Task objective
In the entries below, find each line with the string "residues" and copy it.
*** Available data Section Begins ***
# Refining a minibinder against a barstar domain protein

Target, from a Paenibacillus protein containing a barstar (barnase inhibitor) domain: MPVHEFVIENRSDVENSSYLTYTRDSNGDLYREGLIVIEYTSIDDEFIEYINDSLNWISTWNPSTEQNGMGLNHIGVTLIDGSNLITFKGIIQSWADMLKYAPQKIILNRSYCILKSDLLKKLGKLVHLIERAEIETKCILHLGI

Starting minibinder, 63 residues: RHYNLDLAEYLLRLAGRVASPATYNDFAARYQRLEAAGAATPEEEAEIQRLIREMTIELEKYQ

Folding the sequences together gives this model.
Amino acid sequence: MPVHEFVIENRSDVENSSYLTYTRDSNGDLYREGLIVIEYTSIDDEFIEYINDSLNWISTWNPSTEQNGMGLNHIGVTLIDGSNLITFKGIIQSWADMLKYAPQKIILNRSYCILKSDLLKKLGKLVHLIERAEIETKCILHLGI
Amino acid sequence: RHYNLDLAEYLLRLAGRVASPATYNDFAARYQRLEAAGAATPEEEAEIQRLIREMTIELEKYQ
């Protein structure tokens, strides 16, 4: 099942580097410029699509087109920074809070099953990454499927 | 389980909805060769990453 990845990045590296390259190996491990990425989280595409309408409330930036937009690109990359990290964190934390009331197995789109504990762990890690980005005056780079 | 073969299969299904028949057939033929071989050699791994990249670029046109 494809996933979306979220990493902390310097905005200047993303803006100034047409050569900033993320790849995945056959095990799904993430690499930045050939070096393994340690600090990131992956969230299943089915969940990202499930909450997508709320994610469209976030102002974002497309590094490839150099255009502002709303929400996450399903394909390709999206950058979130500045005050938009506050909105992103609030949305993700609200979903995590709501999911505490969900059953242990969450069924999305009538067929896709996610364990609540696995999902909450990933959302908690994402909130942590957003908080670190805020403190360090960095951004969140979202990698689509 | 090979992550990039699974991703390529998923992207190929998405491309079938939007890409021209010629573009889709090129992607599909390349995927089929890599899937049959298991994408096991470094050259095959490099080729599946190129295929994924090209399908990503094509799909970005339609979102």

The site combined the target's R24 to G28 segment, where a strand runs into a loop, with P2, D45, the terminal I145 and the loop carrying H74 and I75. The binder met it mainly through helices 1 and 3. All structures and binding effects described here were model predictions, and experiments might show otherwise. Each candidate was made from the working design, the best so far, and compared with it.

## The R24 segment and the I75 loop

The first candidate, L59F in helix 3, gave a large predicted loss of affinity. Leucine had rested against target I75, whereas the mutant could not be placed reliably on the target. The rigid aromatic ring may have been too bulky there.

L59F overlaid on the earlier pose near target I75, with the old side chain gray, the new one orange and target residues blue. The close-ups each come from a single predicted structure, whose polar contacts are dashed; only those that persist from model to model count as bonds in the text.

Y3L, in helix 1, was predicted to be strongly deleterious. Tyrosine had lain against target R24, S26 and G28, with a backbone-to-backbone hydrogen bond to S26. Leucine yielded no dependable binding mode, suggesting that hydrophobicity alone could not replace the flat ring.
*** Available data Section Ends ***
Written solution
Starting minibinder, 63 residues: RHYNLDLAEYLLRLAGRVASPATYNDFAARYQRLEAAGAATPEEEAEIQRLIREMTIELEKYQ
L59F overlaid on the earlier pose near target I75, with the old side chain gray, the new one orange and target residues blue. The close-ups each come from a single predicted structure, whose polar contacts are dashed; only those that persist from model to model count as bonds in the text.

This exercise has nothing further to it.